Palacios was recognized for his work on Wide-Bandgap pFETs: Materials, Devices, and Circuits, conducted with Professors Debdeep Jena, Huili (Grace) Xing, and Alyosha Molnar of Cornell University (also recognized by the Intel Award). Of their work, the award organizers stated “the team seeks a high-performance wide-bandgap PMOS solution for use in RF, power electronics, or digital/analog applications. The team looks to provide a holistic pFET solution through materials innovations, device processing, fabrication, and testing, as well as the development of transport and device physics and compact models, circuit models, and demonstration.”

Tomás Palacios studied Electronics at the Polytechnic University of Madrid before receiving his MS and PhD degrees in Electrical Engineering from the University of California, Santa Barbara (UCSB) in 2004 and 2006, respectively. Palacios joined the Institute for Systems based on Optoelectronics and Microtechnology (ISOM) in Spain, before working in the Microelectronics Group of the European Organization for Nuclear Research (CERN, Geneva) and then the University of California at Santa Barbara. A member of the MIT faculty since 2006, Palacios is affiliated with the Microsystems Technology Laboratory (MTL), where his research group works on advanced electronic devices based on new semiconductors; high frequency and high voltage electronics; high-temperature and ubiquitous or large-area electronics; digital electronics in a post-Si scenario; and new concepts for biosensors and energy harvesting devices.

Ragan-Kelley was recognized for work on Computer Assisted Programming for Heterogenous Architectures (CAPA), conducted with Professor Alvin Cheung, of the University of California,  Berkeley (also honored with the Intel award). The award organizers stated, “Professors Cheung and Ragan-Kelley are developing ARION, a system for compiling programs onto heterogeneous platforms. The team will use verified lifting, which rewrites legacy code into a clean specification, stripping away optimizations that target legacy architectures. This spec, written in a DSL, can then be compiled to new platforms, sometimes with orders of magnitude of speedup in resulting code performance.”

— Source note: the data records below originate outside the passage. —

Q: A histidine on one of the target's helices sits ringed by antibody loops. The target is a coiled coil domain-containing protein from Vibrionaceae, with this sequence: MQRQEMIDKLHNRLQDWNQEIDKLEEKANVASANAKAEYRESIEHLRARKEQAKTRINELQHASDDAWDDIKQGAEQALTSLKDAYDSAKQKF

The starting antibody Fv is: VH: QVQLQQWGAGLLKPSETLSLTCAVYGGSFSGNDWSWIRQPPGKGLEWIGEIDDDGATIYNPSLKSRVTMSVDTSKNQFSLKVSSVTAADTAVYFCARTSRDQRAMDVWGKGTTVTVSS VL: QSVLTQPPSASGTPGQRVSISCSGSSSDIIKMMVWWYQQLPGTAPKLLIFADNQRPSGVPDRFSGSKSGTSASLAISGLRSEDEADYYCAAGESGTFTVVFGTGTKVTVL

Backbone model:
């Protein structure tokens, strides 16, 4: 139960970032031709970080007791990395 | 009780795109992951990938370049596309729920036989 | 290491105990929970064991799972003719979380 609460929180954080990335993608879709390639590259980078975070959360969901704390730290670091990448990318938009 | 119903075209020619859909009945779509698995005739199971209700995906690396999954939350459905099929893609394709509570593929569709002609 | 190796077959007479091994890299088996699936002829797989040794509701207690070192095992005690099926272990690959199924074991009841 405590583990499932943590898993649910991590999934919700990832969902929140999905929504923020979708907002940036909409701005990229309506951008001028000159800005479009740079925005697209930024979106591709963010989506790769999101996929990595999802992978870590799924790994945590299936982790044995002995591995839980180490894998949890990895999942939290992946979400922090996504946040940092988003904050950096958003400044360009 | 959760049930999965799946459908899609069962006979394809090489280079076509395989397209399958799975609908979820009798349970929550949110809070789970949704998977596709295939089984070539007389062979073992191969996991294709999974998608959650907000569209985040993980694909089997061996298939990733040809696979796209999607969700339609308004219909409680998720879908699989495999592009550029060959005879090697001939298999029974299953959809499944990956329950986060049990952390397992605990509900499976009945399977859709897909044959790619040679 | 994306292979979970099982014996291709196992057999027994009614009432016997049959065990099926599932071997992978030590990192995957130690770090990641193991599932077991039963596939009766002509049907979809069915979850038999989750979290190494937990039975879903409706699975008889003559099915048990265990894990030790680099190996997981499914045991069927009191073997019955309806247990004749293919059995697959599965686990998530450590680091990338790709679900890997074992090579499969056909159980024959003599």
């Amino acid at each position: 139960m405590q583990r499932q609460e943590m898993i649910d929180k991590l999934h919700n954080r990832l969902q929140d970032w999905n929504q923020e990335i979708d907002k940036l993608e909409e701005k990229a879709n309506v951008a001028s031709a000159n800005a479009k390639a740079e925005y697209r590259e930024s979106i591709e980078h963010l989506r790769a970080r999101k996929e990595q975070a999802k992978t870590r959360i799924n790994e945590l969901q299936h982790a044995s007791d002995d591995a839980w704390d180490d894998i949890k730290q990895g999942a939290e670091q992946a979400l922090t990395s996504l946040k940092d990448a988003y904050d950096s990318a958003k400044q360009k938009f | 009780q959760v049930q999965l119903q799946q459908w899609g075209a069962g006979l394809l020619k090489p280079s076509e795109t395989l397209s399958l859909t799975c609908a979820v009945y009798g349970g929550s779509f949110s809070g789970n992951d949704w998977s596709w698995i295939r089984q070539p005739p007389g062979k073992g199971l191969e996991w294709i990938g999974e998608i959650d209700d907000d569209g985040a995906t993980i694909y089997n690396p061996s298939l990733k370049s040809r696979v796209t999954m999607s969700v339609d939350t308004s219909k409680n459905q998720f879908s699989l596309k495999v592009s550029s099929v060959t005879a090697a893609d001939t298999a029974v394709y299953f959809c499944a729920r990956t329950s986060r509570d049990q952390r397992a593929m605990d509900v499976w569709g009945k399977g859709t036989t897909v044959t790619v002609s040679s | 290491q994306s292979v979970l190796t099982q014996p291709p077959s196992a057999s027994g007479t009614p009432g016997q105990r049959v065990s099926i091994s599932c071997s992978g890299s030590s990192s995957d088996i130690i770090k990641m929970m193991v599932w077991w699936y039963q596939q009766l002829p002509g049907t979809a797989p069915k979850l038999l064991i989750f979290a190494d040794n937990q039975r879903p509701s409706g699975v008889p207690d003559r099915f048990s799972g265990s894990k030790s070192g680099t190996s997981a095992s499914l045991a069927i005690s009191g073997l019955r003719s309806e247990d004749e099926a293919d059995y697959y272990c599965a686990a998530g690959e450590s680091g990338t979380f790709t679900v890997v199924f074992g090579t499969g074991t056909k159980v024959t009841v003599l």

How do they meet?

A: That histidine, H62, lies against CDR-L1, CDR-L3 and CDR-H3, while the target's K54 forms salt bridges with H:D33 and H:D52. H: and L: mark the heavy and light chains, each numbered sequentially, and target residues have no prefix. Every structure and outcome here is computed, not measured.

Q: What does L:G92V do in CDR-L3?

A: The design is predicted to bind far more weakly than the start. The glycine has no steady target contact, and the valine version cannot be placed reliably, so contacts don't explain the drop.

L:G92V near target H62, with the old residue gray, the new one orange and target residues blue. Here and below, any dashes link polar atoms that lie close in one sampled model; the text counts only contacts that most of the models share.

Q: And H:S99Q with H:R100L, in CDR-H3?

Jonathan Ragan-Kelley received a PhD and an SM in EECS from MIT and a BS in computer science from Stanford University. He spent time as a postdoc at Stanford before spending a year as a visiting researcher at Google, and two and a half years as an assistant professor of EECS at UC Berkeley. He joined the faculty of MIT as an assistant professor of EECS in January 2020. Ragan-Kelley is affiliated with the Computer Science and Artificial Intelligence Laboratory (CSAIL), where his research focuses on computer graphics, compilers, domain-specific languages, and high-performance systems.